ゲームをすると暴力的に「なる?ならない?」

ロールプレイングゲームの中で暴力的な行為が行われていたとしても、それを学校や隣近所でやってやろうと考えるほど、子どもは愚かではない

(「ロックンロールを聞くと不良になる」という時代遅れの考えと同じ。)

1時間ゲームをやめさせたとしても、勉強時間は男子1.86分、女子2.70分増加するにすぎない。

(2時間以上は負の影響があるので、1時間程度の息抜きはOK)

 

幼児教育は効果が「ある?ない?」

人的資本への投資は、子どもが小さいうちの方が収益率(将来の収入)は高い。

人生の成功において極めて重要なことは、誠実さ・忍耐強さ・社交性・好奇心・自制心・やり抜く力などを人から学び、獲得することである。

特に「自制心」「やり抜く力」は、人生のかなり長い期間にわたって、計り知れない価値をもたらす。

自制心・・・計画・記録・達成度を自分で管理することで鍛えることができる。

やり抜く力・・・「能力は努力によって後天的に伸ばすことができる」というメッセージを、親や教師から定期的に伝えるとよい。

 

少人数学級は学力を上昇させる効果が「ある?ない?」

35人学級では効果なし。

20人学級は、貧困世帯には効果が大きいが、費用対効果は低い。

 

いい先生を数字で測ることは「できる?できない?」

「いい先生とは、他の集団と比較して高い点数をとれる先生ではない。

過去のその子と比較して、昨日より今日、今日より明日と伸ばしてやれる先生がいい先生である。」

 

まとめ

モチベーションが上がっているときにはご褒美は逆効果だが、下がっているときには効果がある。

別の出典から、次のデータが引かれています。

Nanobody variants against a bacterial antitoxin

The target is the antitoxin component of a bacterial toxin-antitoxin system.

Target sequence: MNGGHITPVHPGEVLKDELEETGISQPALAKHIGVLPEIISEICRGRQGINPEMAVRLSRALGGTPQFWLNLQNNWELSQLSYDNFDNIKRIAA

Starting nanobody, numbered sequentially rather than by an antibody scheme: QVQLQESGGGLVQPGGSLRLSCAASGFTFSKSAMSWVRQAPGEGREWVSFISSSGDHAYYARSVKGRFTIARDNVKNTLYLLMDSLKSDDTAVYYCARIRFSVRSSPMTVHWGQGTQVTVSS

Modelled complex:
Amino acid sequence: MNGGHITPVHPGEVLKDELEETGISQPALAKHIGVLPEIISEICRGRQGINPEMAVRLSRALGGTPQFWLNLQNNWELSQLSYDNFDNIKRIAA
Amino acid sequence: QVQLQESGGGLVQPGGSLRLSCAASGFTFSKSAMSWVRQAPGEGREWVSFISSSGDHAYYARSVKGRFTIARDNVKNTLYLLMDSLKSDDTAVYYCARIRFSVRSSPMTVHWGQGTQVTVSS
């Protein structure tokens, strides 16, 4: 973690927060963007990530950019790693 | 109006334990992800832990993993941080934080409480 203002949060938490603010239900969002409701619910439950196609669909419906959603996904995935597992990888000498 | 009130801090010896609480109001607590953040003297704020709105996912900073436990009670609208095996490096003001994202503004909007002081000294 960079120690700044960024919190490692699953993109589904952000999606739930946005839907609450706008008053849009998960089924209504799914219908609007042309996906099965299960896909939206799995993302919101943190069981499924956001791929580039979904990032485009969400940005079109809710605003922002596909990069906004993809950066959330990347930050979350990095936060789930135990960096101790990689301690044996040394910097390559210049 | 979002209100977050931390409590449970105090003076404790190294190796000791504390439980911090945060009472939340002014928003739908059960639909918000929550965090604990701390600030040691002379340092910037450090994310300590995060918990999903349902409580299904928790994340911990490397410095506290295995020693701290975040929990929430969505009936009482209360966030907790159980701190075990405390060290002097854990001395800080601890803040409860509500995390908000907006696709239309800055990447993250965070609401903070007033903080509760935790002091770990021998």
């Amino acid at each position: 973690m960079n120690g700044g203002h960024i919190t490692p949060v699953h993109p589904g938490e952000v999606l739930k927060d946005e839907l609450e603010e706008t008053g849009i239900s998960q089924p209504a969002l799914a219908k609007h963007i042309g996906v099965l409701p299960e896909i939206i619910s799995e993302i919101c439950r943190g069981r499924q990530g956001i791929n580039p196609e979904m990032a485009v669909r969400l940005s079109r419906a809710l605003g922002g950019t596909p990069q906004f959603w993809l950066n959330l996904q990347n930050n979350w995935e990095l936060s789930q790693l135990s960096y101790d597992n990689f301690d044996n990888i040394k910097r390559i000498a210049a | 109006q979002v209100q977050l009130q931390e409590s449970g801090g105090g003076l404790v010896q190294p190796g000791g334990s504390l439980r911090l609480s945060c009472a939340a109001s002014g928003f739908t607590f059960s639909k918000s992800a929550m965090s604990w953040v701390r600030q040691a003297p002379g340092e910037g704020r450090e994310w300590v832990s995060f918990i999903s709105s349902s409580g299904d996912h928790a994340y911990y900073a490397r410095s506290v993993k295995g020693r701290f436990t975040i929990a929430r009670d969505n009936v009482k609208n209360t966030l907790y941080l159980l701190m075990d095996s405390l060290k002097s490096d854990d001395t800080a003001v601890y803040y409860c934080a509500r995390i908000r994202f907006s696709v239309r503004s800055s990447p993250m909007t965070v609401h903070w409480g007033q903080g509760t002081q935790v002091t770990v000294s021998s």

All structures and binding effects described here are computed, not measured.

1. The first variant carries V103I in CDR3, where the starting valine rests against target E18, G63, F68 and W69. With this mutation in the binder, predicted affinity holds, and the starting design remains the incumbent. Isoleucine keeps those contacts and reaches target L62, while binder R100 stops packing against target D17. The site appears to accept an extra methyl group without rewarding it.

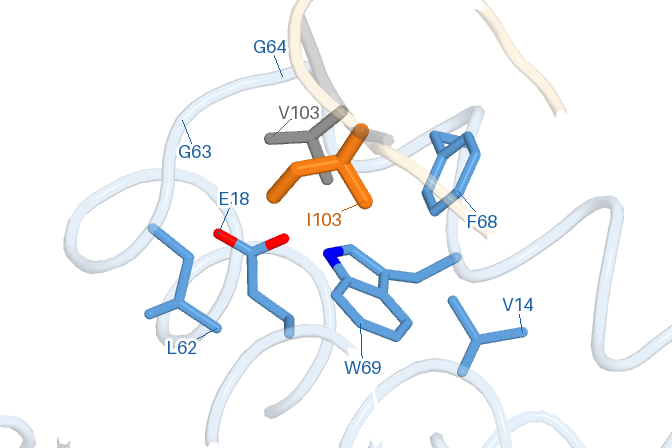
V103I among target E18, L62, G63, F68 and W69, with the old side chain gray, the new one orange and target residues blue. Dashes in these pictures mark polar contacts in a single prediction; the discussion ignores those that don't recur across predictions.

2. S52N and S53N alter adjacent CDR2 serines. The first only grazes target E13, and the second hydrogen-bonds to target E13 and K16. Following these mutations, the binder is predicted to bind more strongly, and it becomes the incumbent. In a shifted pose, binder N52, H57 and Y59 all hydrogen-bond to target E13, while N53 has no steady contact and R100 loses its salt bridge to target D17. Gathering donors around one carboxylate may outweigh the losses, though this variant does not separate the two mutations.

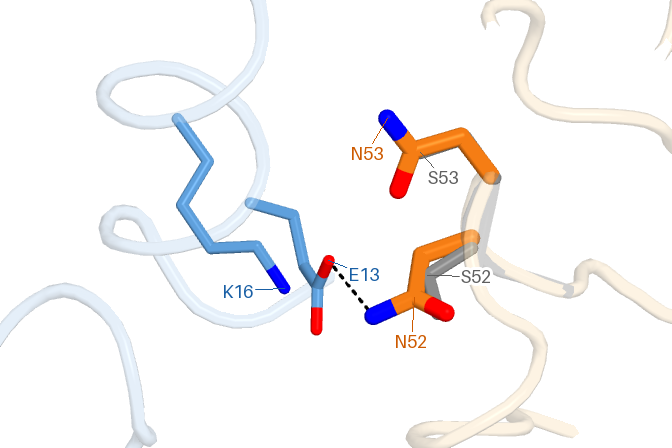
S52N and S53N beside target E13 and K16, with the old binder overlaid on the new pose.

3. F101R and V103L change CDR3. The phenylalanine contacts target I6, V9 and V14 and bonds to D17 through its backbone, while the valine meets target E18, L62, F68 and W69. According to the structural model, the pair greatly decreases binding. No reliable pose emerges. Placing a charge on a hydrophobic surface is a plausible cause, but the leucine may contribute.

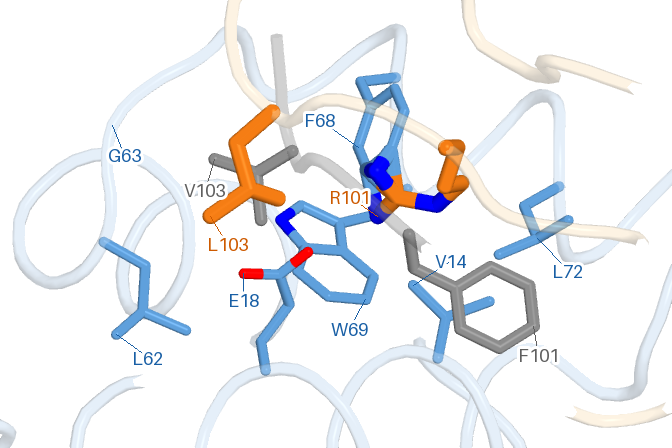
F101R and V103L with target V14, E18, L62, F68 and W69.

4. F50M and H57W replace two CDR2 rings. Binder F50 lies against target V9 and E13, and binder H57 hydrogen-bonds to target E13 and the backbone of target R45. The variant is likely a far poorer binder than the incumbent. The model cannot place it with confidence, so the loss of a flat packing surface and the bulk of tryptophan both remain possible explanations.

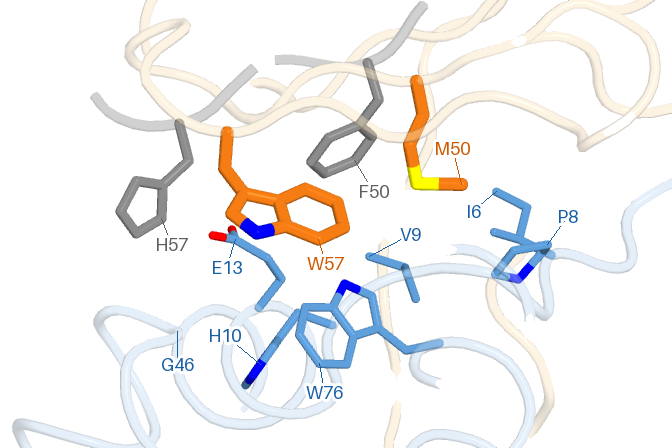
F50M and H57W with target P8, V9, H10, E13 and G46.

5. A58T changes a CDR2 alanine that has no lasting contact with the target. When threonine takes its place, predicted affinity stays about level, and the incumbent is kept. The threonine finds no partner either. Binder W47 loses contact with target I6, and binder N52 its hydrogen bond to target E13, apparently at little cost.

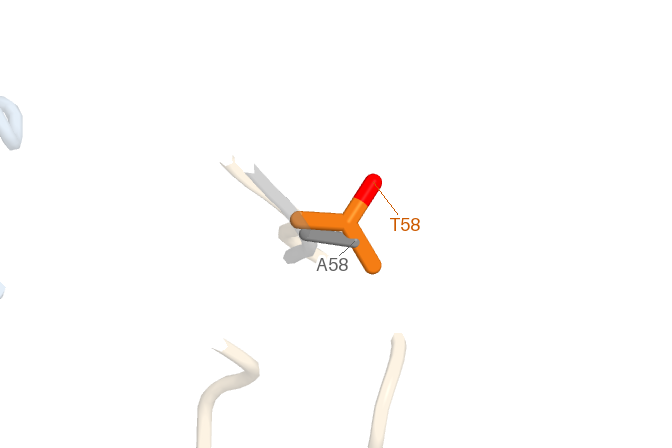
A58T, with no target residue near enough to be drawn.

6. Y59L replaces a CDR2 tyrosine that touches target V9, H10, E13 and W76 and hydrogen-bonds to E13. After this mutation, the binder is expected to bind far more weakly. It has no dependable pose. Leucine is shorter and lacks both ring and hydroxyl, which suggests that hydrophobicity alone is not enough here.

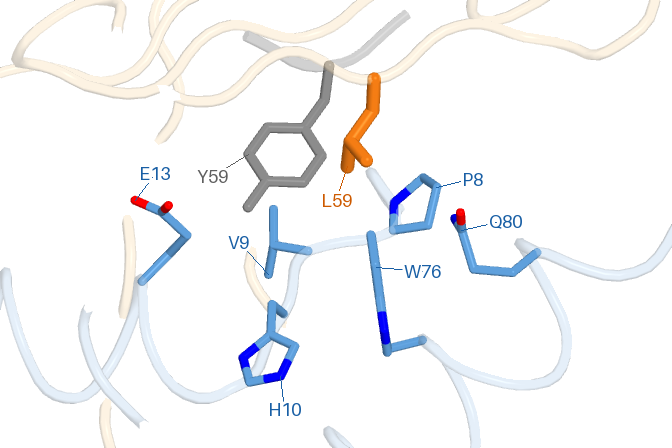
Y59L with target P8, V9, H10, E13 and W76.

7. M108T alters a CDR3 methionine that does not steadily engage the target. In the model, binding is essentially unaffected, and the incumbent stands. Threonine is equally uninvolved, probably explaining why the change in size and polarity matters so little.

幼児教育は学習面より、「自制心」や「やり抜く力」をつける方が長い期間において効果が高い。

学力の向上=生涯年収のアップ=人生の成功と仮定すると、昨日より今日、今日より明日と子どもを伸ばすことができる先生がいい先生である。

どういう学校に行っているかと同じく、どういう親のもとに生まれ、育てられたかということが学力に与える影響は大きい。」

「遺伝や家庭など、子ども自身にどうしようもできない問題を解決できるポテンシャルをもつのは教員である。」

教育経済学はあくまでも規則性なので、目の前の子どもにその方法が合うかどうかは別問題ですが、親や教員が子どもにできることがまだまだたくさんあると知っただけでも、この本を読む価値がありました。

 

☆ご褒美について・・・中学生の子どもに「テストで100番以内に入ったら5000円もらえる」「一日1時間勉強した日は100円もらえる」「10時までに課題が終わった日は100円もらえる」どれがいいか、聞いてみました。

答えは「どれが得か、よく分からない!」でした。

選択肢が3つあるのが悪いのか、それとも100円という設定がせこいのが悪いのでしょうか・・・。

私だったら、1時間かけて10時までに課題を終わらせて毎日200円ずつで毎月6000円、テストで100番に入って5000円の、全てを手に入れようとするんですけどね・・・。